### Work required
In the data beneath this task, how many lines contain "Numbering"? Answer with the number only.

### Data supplied
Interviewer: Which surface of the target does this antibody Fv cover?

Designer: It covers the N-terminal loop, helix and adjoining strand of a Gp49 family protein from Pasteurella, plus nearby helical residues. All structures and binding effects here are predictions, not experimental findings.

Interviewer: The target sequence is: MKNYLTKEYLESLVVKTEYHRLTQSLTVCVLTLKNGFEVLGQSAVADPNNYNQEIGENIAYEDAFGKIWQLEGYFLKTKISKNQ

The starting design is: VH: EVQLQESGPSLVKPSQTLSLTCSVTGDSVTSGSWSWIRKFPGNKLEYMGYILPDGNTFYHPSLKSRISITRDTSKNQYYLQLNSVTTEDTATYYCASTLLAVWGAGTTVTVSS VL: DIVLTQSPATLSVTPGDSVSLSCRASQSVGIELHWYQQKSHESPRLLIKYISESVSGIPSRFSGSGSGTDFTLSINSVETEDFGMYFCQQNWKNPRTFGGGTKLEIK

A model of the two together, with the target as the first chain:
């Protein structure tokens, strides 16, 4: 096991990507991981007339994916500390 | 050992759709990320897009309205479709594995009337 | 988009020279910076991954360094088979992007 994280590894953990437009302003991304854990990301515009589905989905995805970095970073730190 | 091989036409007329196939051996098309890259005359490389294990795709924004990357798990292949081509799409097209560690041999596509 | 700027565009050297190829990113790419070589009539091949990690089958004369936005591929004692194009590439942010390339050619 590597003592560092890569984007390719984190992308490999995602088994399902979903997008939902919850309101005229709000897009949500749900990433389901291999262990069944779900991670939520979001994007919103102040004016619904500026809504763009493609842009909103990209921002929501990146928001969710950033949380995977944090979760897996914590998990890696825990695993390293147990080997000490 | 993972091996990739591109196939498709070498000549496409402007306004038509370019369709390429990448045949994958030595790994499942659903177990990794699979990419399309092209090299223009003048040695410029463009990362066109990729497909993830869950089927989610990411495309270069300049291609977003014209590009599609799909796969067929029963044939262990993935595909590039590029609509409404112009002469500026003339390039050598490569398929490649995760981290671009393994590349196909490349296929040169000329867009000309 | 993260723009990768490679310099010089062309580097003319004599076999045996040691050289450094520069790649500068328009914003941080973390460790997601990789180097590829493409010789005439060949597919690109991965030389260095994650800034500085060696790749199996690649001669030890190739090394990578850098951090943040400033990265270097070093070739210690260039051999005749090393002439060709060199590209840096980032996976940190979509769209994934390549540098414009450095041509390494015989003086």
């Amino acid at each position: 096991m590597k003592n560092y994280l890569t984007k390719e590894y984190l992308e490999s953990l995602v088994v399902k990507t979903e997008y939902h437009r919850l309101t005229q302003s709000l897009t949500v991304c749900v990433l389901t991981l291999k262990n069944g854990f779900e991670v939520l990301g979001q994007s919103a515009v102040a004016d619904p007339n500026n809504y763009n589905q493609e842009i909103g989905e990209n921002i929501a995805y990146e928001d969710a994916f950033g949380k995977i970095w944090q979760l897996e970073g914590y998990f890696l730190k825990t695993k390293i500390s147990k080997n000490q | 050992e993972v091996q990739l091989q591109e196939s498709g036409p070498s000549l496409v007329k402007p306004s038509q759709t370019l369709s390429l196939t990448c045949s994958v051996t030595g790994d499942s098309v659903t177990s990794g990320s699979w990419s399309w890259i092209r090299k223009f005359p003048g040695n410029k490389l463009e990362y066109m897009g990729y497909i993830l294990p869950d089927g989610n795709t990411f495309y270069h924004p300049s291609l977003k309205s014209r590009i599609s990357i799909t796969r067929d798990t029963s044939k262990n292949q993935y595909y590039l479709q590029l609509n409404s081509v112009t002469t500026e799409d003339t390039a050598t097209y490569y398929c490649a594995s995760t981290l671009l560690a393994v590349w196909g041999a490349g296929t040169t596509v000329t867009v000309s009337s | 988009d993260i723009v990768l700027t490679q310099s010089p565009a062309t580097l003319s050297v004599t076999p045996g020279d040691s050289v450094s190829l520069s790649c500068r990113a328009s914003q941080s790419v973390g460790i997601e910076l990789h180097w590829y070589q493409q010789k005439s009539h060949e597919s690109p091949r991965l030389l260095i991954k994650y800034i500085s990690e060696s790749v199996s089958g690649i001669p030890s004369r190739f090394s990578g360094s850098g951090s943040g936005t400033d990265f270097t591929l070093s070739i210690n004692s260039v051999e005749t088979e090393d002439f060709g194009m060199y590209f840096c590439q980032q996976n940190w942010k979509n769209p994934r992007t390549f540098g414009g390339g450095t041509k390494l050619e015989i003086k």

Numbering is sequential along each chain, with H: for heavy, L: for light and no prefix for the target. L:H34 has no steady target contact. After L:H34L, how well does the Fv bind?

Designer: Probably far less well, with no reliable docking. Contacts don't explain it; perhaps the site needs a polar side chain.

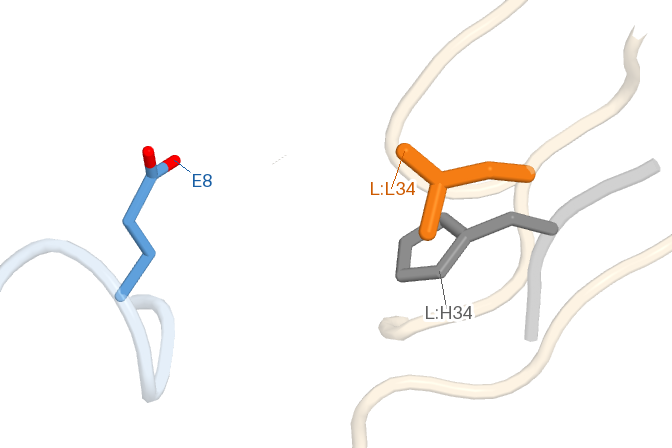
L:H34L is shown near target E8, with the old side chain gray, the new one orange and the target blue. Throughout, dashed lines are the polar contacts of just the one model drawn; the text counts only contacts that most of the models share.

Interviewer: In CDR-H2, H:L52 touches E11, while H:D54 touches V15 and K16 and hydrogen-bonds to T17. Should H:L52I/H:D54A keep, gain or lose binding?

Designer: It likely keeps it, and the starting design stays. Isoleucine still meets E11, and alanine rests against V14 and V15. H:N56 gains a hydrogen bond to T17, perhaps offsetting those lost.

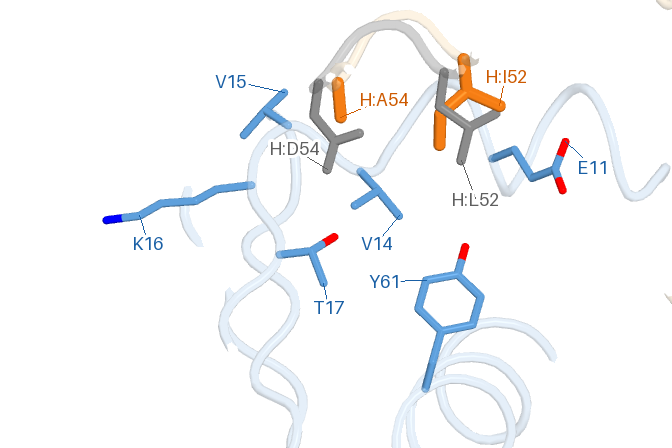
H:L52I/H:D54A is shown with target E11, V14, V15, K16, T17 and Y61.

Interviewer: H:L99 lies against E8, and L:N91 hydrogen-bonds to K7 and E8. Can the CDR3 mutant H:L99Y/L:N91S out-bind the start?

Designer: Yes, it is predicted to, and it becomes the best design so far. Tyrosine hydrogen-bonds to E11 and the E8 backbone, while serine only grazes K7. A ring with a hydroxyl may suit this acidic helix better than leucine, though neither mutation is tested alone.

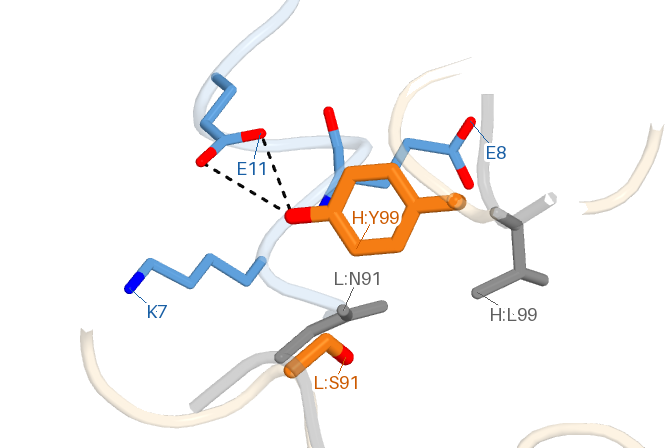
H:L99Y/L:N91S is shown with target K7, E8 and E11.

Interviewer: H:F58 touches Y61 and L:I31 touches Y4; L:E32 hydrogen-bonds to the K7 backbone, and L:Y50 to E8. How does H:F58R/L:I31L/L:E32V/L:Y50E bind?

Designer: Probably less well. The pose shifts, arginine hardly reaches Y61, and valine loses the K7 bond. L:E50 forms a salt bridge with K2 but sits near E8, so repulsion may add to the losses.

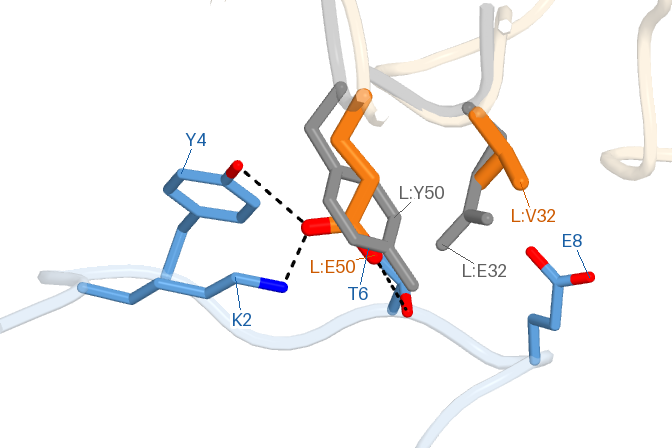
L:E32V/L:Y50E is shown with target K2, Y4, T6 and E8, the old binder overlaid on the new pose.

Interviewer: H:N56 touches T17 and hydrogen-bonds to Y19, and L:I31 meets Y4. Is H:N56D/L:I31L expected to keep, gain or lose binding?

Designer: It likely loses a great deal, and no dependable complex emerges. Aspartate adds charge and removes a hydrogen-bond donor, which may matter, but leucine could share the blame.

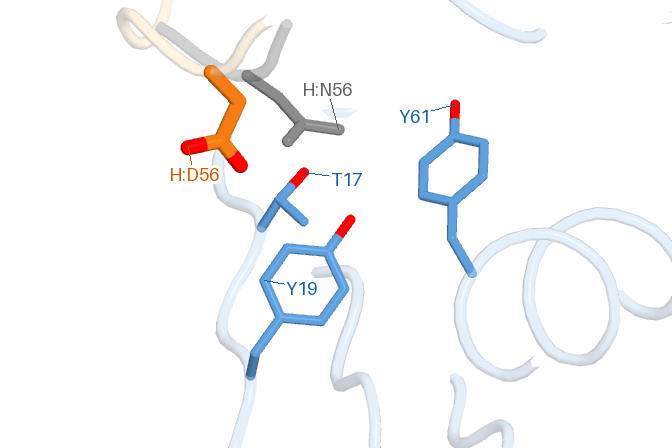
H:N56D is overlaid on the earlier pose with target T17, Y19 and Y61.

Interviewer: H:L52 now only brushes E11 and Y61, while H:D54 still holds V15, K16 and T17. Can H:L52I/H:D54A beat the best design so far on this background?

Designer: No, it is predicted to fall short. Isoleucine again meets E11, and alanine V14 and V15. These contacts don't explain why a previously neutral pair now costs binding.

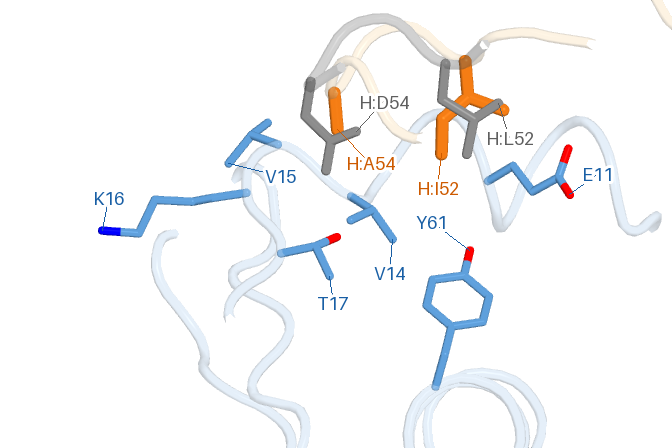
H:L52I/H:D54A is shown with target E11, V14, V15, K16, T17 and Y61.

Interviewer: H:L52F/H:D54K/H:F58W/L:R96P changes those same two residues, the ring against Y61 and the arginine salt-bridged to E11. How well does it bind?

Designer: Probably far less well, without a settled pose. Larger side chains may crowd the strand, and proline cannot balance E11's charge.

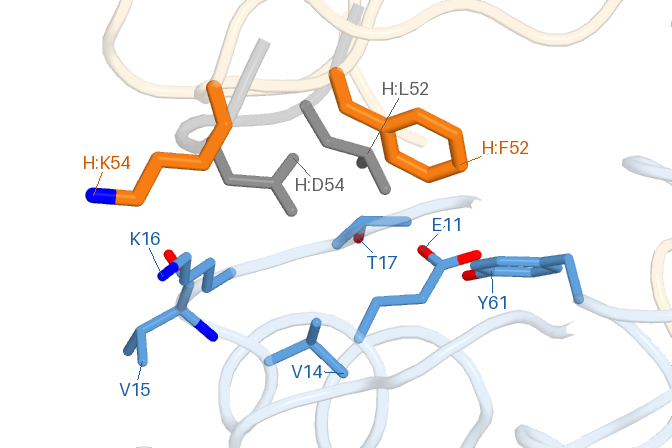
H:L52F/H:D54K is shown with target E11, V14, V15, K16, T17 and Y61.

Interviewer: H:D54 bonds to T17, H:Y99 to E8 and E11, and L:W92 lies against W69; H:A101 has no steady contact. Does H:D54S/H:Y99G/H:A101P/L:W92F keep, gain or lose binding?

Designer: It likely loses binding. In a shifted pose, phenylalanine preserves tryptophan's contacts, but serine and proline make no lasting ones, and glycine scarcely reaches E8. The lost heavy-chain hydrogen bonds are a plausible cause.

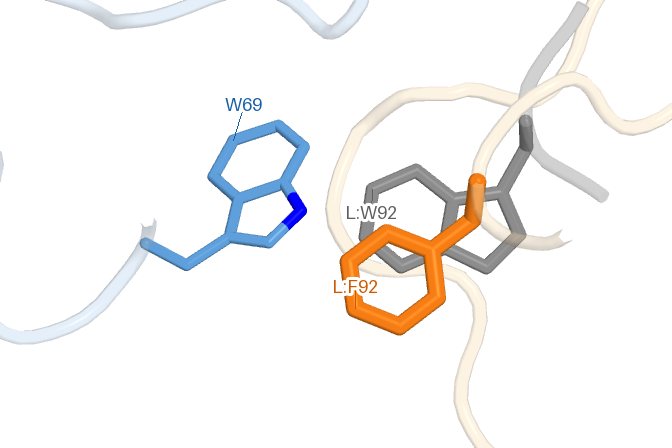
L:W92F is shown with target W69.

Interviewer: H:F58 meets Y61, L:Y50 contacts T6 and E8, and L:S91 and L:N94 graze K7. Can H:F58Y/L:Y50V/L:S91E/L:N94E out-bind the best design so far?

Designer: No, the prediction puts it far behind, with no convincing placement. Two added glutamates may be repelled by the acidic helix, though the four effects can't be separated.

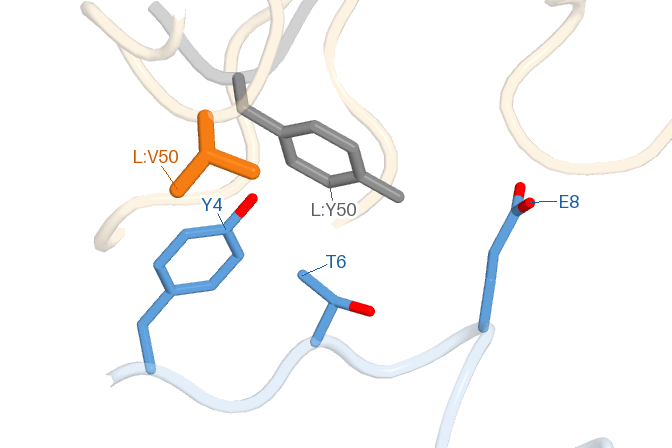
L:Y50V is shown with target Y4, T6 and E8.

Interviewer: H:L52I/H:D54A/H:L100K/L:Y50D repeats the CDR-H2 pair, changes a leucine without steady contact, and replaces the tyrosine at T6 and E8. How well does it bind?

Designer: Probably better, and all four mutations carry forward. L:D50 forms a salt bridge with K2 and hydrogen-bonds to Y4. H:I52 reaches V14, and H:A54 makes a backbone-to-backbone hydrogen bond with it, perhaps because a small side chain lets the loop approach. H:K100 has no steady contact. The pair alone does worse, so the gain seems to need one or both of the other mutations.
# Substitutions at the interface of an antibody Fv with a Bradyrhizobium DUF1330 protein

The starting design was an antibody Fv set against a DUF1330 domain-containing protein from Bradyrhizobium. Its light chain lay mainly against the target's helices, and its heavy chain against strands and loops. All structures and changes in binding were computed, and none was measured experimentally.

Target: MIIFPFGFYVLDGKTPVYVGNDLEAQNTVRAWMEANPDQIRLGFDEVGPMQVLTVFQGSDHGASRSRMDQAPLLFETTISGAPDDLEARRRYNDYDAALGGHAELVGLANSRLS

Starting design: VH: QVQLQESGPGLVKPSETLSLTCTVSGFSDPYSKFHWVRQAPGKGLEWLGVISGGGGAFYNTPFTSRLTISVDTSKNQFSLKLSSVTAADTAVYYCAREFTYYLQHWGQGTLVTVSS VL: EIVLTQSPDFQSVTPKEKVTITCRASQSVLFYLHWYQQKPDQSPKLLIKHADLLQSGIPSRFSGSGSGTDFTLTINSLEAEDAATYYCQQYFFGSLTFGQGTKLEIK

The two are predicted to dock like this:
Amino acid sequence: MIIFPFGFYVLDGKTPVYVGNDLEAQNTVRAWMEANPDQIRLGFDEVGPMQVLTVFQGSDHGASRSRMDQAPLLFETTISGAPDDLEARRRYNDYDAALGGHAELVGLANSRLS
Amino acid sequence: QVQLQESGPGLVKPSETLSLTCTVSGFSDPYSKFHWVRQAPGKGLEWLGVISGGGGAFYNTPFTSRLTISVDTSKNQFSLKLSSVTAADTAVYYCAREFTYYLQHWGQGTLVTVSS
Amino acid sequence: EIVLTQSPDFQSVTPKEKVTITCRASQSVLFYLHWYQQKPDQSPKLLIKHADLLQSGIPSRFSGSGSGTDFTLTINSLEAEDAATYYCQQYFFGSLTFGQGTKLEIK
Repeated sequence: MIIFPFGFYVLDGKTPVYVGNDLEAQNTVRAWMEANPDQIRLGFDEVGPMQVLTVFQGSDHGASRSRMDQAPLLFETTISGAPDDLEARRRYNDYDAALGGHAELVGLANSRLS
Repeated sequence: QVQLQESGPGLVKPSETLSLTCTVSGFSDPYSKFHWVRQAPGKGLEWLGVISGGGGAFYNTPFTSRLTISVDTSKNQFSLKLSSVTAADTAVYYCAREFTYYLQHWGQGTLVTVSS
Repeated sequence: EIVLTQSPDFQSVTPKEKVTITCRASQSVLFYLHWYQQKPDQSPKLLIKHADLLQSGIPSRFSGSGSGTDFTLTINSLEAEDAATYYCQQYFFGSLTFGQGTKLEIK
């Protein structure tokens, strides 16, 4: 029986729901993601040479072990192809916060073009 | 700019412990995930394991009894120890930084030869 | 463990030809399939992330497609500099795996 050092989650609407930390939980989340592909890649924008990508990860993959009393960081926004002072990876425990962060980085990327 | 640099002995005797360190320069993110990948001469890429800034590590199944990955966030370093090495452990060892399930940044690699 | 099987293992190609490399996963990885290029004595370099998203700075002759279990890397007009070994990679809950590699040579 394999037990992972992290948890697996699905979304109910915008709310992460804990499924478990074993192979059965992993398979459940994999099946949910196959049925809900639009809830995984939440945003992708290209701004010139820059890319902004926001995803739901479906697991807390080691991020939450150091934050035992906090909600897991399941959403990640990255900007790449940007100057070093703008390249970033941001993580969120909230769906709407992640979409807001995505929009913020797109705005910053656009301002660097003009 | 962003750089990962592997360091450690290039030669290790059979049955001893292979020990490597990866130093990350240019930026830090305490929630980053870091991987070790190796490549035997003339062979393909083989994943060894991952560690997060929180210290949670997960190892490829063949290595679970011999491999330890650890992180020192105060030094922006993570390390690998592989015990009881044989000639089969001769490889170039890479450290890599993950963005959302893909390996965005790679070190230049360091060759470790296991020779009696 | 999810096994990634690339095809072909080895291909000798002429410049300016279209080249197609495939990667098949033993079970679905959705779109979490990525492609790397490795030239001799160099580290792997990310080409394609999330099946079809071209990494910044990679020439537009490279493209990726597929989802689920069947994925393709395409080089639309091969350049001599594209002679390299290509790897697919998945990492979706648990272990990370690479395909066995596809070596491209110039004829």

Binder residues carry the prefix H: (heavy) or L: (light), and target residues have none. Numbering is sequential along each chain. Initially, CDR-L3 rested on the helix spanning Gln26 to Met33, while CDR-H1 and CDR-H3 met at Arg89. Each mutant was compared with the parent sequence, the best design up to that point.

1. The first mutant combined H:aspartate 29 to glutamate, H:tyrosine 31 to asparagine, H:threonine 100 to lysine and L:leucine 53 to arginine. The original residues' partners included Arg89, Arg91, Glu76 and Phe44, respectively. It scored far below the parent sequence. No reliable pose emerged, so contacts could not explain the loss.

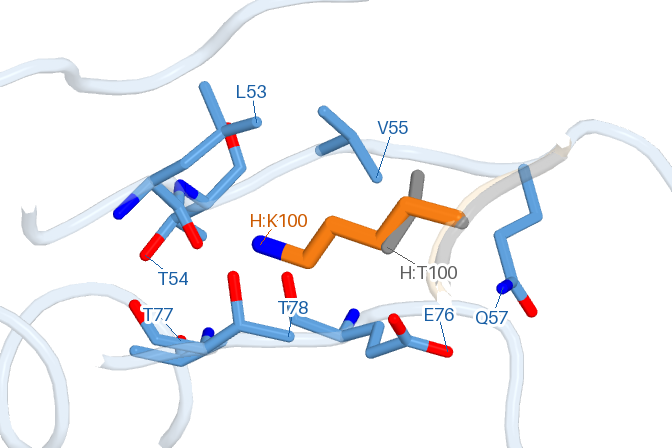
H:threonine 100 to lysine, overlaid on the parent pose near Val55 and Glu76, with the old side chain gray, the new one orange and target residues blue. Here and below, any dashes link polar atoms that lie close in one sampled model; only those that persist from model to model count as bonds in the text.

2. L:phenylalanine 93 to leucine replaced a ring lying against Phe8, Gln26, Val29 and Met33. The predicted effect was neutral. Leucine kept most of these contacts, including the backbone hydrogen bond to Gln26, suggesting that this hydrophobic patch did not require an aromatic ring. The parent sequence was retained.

### Result for this task
2